Data from benchmarking helped Dave Wallington, head of safety at BT Group, engage senior management to support the safety agenda. Analysis of collision data showed that, over a 14-year period in which its claims per 1,000 vehicles fell from 59 to 27, the company made its most significant improvements in the first five years of the programme.

“We have seen probably about 75% of our improvement in the first five years of our benchmarking programme,” says Wallington, head of safety at BT Group. “Since then the improvement has been smaller, but it is still an improvement, and that can be a difficult message to sell if a company is investing a lot of money in a programme. However, we had a PhD student and gave him all the data and asked him to tell us what it meant.”

His analysis showed that the reduction in all collisions involving BT vehicles was faster than the decline in the number of people killed or seriously injured (KSI) on the UK’s roads. “Not only do we have a much lower rate of all collisions compared to the rate of KSIs in the UK, but we have beaten the rate it has fallen over that period of time,” says Wallington.

“This means we can show that the reduction in our incident rate is not just about what is happening in society generally, it’s about what we’re doing.”
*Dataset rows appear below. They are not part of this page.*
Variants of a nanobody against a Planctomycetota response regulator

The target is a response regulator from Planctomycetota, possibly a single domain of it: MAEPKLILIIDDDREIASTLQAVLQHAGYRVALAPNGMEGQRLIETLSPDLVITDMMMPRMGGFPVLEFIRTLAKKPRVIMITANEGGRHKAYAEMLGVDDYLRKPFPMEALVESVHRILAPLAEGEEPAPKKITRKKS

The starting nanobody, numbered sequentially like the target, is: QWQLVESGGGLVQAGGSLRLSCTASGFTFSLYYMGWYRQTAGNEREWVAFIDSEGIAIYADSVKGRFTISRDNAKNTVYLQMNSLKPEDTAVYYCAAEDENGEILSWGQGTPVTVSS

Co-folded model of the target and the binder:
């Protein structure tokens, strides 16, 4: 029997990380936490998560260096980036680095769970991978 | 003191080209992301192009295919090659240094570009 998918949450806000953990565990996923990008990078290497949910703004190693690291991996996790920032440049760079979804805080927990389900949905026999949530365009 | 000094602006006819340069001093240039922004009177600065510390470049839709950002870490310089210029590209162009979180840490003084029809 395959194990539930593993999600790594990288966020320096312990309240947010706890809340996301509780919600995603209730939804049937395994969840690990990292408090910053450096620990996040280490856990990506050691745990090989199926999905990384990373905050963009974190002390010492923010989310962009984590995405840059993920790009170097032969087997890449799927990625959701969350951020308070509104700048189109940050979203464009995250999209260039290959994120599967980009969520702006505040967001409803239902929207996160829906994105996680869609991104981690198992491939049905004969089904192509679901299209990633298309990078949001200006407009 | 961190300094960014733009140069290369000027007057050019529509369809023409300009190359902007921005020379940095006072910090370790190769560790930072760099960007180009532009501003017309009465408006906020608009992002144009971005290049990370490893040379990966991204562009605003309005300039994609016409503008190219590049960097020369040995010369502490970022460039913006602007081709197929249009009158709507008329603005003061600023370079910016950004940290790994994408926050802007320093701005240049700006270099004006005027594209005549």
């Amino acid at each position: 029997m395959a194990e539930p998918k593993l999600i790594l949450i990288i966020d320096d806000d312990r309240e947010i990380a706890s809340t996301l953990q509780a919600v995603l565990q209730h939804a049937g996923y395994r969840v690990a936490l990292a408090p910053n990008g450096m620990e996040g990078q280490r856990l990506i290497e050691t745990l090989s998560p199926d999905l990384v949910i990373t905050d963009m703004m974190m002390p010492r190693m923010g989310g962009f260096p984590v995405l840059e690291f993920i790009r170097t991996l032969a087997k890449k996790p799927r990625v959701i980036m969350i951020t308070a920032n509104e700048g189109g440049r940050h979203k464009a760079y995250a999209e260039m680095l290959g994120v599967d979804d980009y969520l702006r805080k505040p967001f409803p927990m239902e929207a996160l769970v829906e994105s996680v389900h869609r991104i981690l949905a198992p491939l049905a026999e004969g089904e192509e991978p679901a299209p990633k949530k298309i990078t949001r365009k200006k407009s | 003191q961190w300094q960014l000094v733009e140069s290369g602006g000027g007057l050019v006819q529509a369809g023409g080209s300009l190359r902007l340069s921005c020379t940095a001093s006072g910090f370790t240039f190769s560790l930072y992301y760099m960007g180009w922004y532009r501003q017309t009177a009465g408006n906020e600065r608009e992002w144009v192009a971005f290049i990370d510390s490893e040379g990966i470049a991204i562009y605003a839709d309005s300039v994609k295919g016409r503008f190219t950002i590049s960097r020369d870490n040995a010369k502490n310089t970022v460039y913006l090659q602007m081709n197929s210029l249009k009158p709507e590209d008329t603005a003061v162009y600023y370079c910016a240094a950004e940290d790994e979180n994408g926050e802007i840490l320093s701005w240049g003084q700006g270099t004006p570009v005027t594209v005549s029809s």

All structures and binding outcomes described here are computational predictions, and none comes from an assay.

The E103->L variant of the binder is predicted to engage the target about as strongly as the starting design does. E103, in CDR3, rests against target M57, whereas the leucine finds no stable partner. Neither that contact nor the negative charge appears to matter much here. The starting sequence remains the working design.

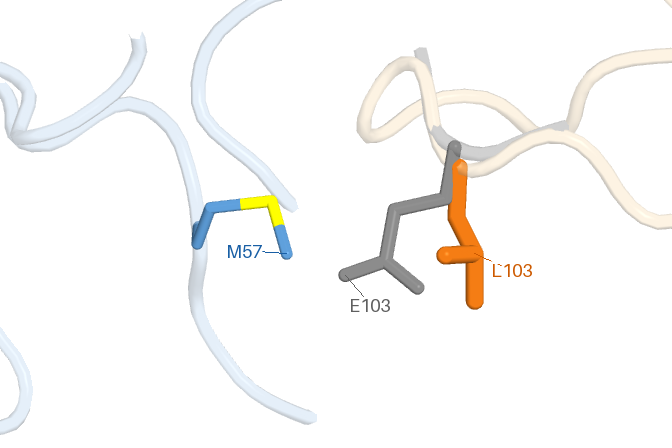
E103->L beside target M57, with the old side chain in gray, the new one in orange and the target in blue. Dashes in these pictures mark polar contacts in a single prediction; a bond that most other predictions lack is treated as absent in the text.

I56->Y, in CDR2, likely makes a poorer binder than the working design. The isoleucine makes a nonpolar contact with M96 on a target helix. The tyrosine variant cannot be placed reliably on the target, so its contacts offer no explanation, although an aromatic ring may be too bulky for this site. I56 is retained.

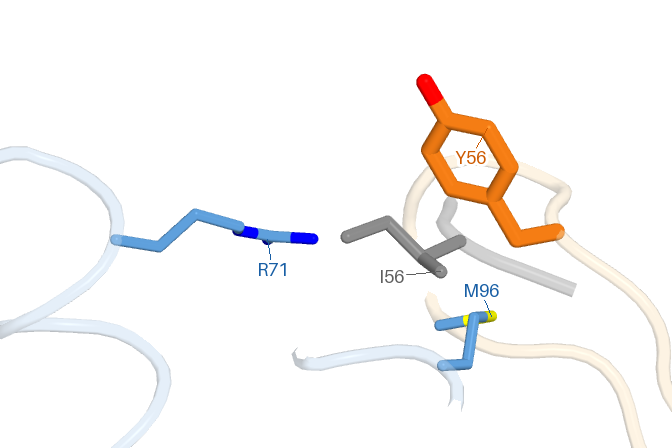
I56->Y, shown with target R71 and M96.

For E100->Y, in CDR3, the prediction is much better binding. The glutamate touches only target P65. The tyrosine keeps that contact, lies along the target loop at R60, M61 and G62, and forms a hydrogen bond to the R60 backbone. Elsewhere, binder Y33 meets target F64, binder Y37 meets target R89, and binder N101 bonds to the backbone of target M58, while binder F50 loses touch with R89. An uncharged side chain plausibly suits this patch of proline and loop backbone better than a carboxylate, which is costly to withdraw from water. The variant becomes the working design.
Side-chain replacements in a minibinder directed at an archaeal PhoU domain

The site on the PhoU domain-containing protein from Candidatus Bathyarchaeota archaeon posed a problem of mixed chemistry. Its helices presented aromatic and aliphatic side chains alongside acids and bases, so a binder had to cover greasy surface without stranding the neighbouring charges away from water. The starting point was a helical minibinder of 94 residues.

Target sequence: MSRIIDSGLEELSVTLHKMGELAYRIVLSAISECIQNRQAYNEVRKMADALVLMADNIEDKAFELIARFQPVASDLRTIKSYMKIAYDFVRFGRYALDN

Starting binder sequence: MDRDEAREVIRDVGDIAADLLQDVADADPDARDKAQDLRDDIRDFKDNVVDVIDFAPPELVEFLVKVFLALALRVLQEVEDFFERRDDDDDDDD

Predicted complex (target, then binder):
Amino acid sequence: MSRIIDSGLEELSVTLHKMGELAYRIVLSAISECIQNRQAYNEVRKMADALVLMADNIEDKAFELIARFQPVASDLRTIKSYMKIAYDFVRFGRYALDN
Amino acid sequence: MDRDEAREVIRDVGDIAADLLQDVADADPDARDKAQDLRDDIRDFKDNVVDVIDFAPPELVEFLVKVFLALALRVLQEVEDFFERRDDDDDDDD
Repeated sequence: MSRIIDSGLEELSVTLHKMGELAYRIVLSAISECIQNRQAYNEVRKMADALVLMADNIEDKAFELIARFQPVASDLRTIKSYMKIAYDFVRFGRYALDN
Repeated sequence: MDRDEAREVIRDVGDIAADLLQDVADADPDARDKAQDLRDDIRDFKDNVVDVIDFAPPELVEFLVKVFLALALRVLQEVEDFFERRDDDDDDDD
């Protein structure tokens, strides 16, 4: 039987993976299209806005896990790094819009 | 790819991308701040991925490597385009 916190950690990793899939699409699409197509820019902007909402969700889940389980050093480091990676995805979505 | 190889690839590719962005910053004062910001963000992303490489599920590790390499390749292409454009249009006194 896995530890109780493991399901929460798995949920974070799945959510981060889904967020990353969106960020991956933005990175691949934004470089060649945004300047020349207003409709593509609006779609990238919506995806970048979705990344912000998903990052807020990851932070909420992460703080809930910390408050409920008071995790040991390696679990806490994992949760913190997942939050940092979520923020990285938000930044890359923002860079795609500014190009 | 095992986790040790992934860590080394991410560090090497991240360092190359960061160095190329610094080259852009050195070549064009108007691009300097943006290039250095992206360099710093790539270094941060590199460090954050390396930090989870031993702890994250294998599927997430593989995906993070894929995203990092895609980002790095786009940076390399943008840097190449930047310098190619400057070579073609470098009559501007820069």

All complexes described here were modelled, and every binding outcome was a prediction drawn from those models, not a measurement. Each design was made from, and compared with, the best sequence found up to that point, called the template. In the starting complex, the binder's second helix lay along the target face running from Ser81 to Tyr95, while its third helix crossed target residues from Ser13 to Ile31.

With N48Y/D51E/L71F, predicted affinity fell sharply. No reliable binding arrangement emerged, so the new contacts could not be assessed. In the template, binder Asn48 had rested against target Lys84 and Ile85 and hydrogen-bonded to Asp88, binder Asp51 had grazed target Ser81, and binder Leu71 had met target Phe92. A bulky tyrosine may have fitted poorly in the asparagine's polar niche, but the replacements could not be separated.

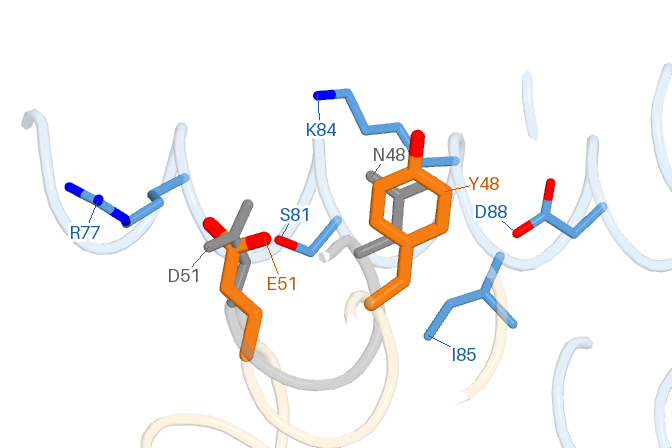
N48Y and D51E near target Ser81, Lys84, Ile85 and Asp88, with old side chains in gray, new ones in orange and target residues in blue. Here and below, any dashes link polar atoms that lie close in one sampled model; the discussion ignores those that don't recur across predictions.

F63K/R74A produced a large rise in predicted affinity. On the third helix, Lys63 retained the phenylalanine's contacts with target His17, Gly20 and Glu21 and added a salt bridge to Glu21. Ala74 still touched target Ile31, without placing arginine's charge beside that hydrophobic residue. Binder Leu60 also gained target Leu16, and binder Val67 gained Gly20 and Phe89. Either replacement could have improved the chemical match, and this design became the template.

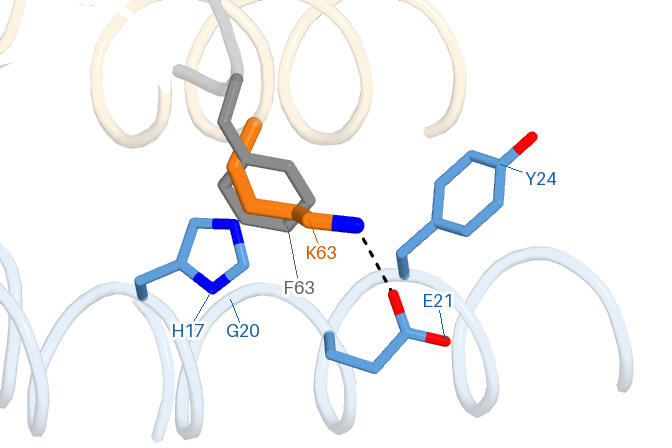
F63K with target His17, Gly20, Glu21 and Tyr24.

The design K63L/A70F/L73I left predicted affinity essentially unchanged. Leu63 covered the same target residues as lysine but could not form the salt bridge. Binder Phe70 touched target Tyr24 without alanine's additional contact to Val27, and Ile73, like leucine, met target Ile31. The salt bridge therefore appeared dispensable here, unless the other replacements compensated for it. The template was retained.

2. Knowing when to make a change

“We’ve really struggled with driver licence checking,” says Wallington. “Over the years we have used line managers to get people in once a year, look at their licence and say ‘yes, you can drive’, but that’s appalling practice and something that we have wanted to change for an awfully long time.
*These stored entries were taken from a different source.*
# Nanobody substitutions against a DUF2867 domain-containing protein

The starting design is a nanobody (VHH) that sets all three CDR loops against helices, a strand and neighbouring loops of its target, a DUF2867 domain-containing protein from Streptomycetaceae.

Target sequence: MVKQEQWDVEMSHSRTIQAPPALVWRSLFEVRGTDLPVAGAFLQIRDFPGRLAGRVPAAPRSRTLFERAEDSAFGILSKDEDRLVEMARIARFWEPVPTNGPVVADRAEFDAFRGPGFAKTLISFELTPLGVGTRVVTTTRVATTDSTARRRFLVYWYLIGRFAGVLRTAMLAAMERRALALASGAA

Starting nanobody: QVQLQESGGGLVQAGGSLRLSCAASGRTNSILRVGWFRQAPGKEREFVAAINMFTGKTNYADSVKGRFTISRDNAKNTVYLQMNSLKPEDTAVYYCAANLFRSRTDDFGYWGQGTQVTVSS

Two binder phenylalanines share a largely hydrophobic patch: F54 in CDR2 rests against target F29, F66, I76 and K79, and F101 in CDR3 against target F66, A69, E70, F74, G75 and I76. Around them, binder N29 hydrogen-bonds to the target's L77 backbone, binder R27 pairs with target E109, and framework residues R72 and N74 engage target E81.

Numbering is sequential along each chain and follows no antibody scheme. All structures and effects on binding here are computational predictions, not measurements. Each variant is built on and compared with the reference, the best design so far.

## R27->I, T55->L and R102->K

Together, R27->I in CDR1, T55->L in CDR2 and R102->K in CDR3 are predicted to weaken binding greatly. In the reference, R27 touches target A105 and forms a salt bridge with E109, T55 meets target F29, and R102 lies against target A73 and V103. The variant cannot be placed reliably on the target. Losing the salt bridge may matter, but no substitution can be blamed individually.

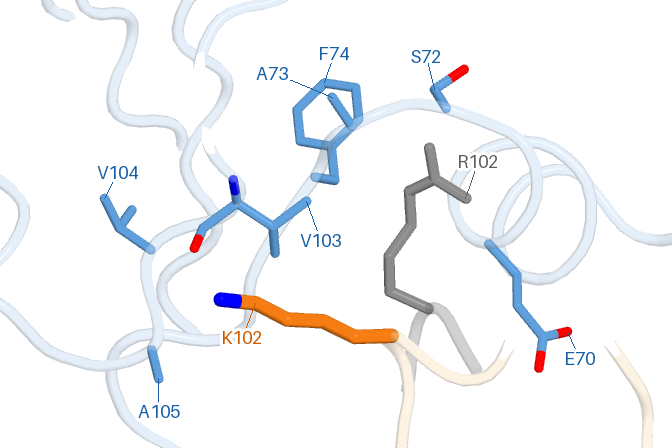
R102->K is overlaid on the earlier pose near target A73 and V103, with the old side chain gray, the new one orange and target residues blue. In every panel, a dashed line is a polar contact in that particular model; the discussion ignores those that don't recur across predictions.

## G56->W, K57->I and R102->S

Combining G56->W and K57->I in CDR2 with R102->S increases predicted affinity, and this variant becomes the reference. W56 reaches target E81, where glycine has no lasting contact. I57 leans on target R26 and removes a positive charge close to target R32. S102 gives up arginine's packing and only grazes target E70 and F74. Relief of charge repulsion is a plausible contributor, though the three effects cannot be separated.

“However, the big stumbling block for us was always around the administration around paper mandates that the DVLA required.

“We pleaded our case with the DVLA and explained the economics of paper mandates wouldn’t work for a fleet of around 60,000 drivers. As a result, we ended up spending three years negotiating with the DVLA and other companies to get to the position where the DVLA let us become the first company to take on electronic mandates, with the roll-out happening last month (July).”

Benchmarking and collaboration with other companies over issues they were having with the paper mandate helped generate an understanding of what the problems were.

“That helped us internally instead of jumping in feet first with something that was going to cause us a huge logistical nightmare,” he says.

“We managed to delay the implementation of our driver licence checking and get more momentum around the control that managers had to apply at business. It has resulted in a very positive change for us.”

3. In-car distraction

BT had a “very animated debate” around 18 months ago over whether employees should be banned from using hands-free mobile phones while driving, says Wallington.

“The operational team said they couldn’t sustain the ban, our sales team said they couldn’t work with it, so we decided we would commission some specialist benchmarking in this area,” he adds.

“When we got the data back, we found very few companies had actually gone down the route of a complete ban.

“Most people had gone for some form of restriction on incoming/outgoing calls on hands-free devices.

“It allowed us to go back and have a sensible conversation with the business and say ‘we can live with your policy, but you’ve got to work harder to make sure it is enforced’.

“Benchmarking was a real benefit to us in that discussion because it was getting to be a real political hot potato.

“It helped us to say that we’re not going to be taking a decision that’s out of the mainstream. It’s not that benchmarking made our minds up, but it gave us the confidence to make the decision that was right for the business.”